*Assigned task*
Below are entries; repeat exactly, and nothing else, the lines from the one holding "## The light-chain loops" through the one holding "Light Arg94Glu is", inclusive. Leave the pictures out.

*Source data*
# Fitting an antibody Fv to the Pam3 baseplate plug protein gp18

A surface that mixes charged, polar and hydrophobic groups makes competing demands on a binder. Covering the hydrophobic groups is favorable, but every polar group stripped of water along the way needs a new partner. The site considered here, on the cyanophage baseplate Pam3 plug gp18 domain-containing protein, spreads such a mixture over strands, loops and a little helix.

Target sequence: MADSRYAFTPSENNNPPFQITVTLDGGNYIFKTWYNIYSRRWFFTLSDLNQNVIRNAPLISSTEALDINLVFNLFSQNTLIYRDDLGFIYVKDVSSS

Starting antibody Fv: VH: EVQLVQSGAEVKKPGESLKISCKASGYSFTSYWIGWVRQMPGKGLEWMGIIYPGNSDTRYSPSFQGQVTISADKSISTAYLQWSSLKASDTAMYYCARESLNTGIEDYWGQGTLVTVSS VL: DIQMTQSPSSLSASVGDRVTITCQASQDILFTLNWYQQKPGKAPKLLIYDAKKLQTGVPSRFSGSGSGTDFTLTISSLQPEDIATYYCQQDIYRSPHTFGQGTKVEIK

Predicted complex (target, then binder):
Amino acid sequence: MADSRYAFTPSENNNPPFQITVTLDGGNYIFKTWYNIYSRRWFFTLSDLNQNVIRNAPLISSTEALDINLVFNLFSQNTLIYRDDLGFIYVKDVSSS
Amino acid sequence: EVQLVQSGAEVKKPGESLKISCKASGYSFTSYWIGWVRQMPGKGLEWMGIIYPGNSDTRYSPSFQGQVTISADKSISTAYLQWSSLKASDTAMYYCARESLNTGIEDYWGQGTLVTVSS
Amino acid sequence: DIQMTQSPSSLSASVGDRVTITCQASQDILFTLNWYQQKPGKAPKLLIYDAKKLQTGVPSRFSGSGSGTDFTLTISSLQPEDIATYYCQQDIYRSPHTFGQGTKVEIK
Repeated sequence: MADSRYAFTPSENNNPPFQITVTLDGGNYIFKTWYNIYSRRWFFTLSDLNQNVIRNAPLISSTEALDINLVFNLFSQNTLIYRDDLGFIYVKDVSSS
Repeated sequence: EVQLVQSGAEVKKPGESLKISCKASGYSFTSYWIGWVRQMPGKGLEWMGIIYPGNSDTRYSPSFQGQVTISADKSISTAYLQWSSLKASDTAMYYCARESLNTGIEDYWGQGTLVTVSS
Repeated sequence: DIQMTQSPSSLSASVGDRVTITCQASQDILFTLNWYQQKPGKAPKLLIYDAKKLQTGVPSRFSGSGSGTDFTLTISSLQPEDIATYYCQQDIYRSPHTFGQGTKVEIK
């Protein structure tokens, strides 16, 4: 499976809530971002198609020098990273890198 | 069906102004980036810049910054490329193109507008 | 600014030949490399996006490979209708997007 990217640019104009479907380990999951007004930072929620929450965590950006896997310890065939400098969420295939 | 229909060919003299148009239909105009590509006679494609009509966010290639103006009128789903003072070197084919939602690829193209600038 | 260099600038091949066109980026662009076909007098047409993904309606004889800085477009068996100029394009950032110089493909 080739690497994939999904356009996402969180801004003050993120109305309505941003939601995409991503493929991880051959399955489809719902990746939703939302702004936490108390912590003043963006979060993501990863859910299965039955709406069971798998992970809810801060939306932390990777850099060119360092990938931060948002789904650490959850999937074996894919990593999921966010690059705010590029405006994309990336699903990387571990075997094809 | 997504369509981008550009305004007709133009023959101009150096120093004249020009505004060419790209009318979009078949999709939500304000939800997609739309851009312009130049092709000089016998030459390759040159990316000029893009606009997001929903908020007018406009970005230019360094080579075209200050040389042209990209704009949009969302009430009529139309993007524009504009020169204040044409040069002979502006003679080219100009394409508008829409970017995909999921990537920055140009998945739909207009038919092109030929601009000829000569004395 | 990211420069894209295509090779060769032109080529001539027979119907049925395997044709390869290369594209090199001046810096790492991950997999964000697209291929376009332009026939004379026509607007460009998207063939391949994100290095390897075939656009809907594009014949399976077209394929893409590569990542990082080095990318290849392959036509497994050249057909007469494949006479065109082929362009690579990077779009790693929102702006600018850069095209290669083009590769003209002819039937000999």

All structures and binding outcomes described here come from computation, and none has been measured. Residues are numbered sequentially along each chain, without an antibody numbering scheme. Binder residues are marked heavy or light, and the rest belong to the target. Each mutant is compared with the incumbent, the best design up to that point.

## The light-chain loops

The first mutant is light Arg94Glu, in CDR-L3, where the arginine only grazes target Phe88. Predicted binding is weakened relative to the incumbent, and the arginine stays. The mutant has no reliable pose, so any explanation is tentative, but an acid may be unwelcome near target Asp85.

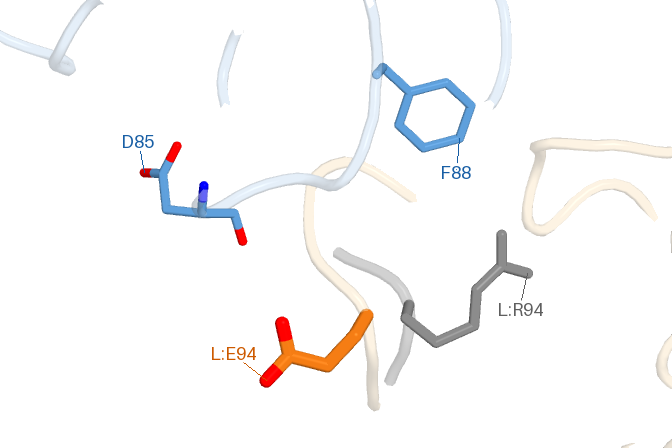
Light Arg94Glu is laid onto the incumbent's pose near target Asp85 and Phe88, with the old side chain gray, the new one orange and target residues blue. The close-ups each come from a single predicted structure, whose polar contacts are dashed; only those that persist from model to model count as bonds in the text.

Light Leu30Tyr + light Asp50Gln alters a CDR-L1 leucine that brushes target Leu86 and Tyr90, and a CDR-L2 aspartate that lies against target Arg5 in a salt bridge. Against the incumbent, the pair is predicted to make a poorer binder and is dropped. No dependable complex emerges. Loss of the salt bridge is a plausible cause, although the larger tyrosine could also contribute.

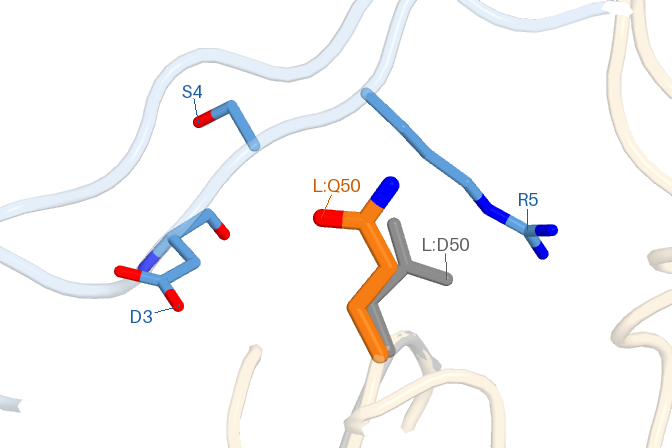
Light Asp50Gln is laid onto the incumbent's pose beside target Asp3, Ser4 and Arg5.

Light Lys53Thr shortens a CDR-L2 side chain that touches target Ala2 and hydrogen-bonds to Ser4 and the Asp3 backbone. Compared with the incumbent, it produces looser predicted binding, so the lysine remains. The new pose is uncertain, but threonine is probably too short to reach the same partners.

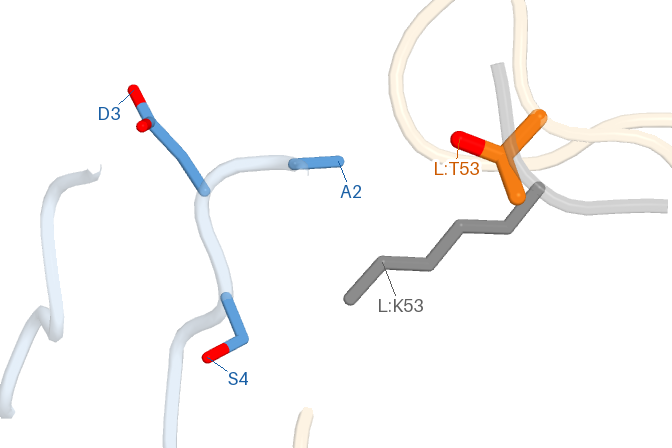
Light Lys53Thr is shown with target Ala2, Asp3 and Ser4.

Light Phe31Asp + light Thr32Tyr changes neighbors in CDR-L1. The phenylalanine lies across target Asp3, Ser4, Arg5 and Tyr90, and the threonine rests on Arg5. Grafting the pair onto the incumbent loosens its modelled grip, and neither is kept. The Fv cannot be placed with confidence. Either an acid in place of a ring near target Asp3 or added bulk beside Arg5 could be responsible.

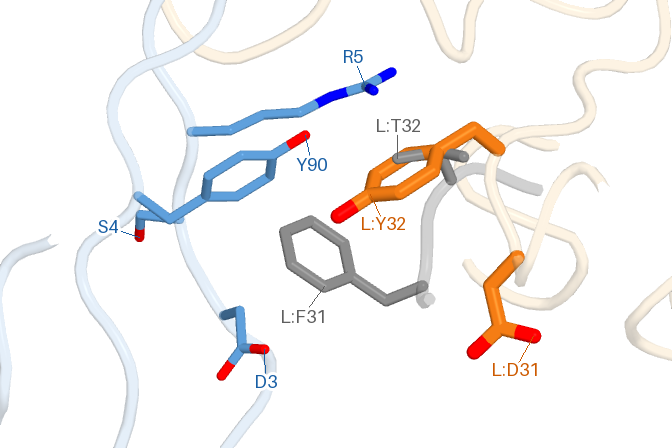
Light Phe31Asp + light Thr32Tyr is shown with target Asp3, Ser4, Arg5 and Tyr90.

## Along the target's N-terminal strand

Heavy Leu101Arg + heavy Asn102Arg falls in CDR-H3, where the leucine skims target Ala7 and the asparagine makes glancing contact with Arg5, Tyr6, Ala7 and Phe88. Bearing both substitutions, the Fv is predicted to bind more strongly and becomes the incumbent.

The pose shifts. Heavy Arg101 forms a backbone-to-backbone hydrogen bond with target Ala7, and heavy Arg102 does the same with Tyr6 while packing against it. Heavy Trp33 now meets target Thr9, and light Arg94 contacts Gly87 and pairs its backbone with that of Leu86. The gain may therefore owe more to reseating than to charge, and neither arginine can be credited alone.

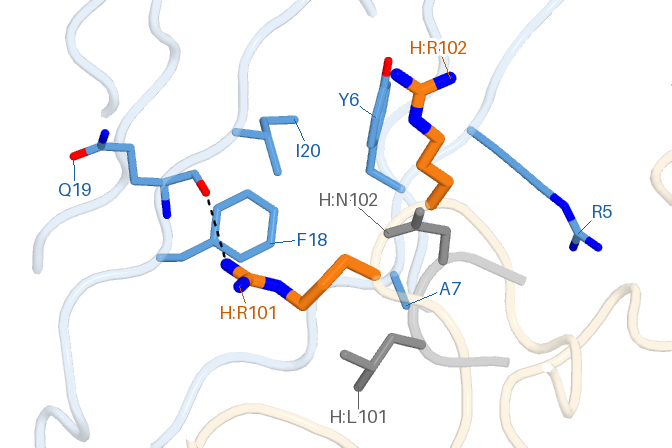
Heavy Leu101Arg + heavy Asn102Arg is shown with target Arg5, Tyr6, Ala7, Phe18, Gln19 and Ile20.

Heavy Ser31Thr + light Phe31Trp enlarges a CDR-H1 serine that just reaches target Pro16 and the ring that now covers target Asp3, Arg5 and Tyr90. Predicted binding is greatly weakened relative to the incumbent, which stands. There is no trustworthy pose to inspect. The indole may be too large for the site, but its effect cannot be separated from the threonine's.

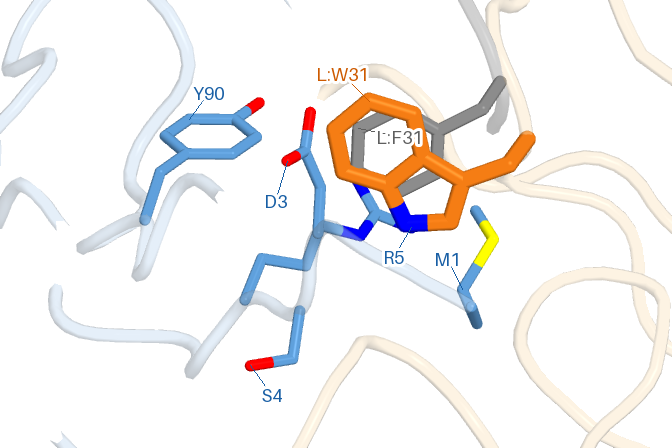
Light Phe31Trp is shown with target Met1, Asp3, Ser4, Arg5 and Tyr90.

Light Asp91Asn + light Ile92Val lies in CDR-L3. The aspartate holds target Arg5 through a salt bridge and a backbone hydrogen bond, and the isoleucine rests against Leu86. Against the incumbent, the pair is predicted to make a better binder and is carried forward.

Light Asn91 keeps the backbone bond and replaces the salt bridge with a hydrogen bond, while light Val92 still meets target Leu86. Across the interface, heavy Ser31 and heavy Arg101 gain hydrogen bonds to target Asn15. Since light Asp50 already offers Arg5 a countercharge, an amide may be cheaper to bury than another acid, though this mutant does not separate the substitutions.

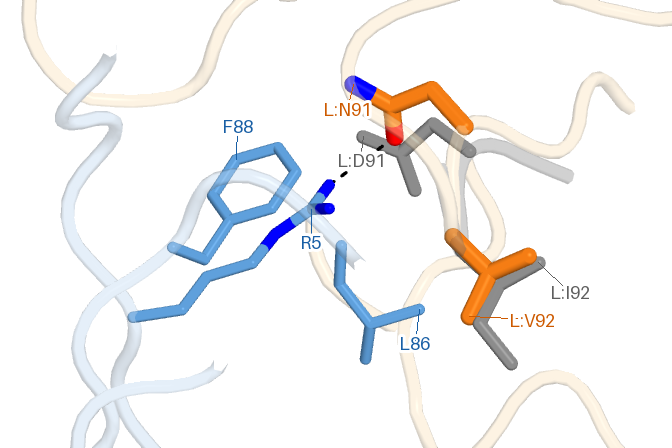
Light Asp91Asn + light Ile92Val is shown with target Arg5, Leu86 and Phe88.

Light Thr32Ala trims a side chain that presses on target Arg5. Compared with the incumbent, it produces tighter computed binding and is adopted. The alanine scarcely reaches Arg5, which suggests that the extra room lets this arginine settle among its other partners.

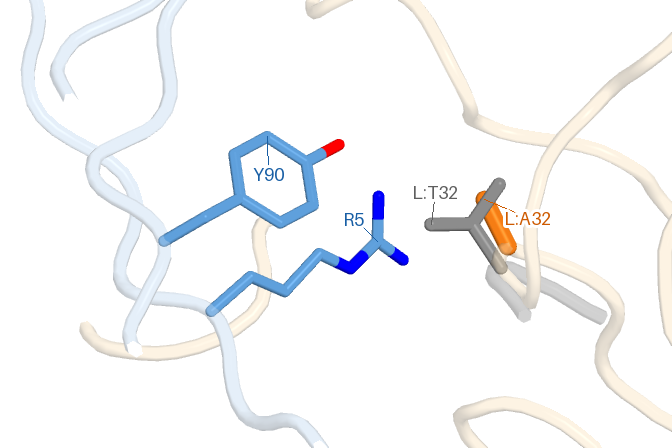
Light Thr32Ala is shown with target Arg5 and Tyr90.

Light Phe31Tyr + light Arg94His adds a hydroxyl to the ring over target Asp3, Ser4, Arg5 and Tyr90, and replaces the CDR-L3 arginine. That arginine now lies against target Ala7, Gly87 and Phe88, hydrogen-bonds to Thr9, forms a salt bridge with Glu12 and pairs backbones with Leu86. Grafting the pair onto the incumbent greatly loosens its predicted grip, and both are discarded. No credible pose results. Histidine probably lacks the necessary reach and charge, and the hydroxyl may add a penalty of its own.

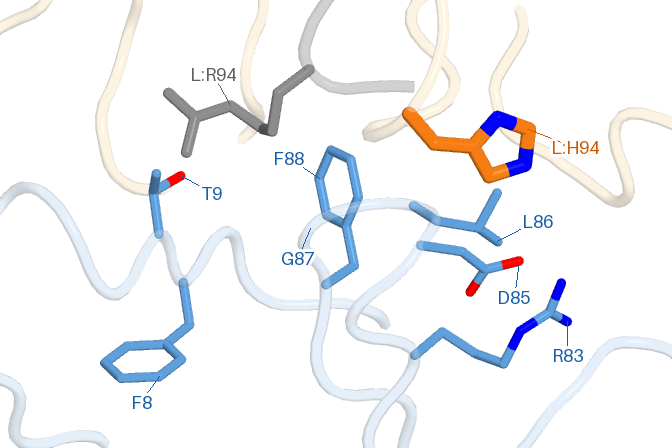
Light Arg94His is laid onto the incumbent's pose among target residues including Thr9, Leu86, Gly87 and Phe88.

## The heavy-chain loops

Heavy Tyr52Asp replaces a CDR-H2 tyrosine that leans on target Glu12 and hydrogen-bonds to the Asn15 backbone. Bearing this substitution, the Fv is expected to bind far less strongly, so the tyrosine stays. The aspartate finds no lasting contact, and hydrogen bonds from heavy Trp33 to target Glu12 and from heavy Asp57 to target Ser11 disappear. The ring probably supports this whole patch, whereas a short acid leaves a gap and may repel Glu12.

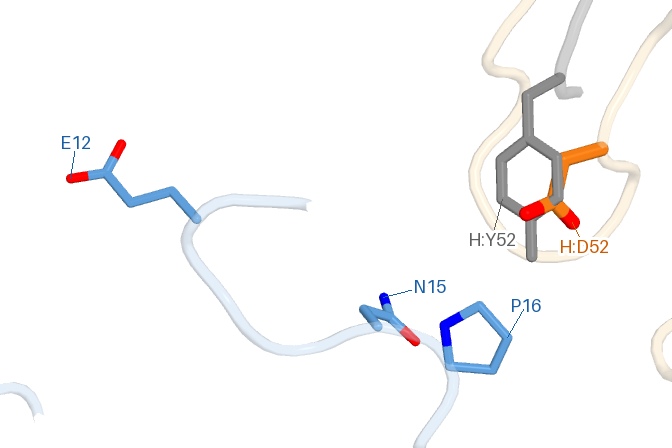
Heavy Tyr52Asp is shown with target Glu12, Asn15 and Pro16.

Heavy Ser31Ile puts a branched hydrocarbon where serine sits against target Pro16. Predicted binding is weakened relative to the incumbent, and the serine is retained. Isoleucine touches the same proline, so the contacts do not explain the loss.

*Result of the exercise*
## The light-chain loops

The first mutant is light Arg94Glu, in CDR-L3, where the arginine only grazes target Phe88. Predicted binding is weakened relative to the incumbent, and the arginine stays. The mutant has no reliable pose, so any explanation is tentative, but an acid may be unwelcome near target Asp85.

Light Arg94Glu is laid onto the incumbent's pose near target Asp85 and Phe88, with the old side chain gray, the new one orange and target residues blue. The close-ups each come from a single predicted structure, whose polar contacts are dashed; only those that persist from model to model count as bonds in the text.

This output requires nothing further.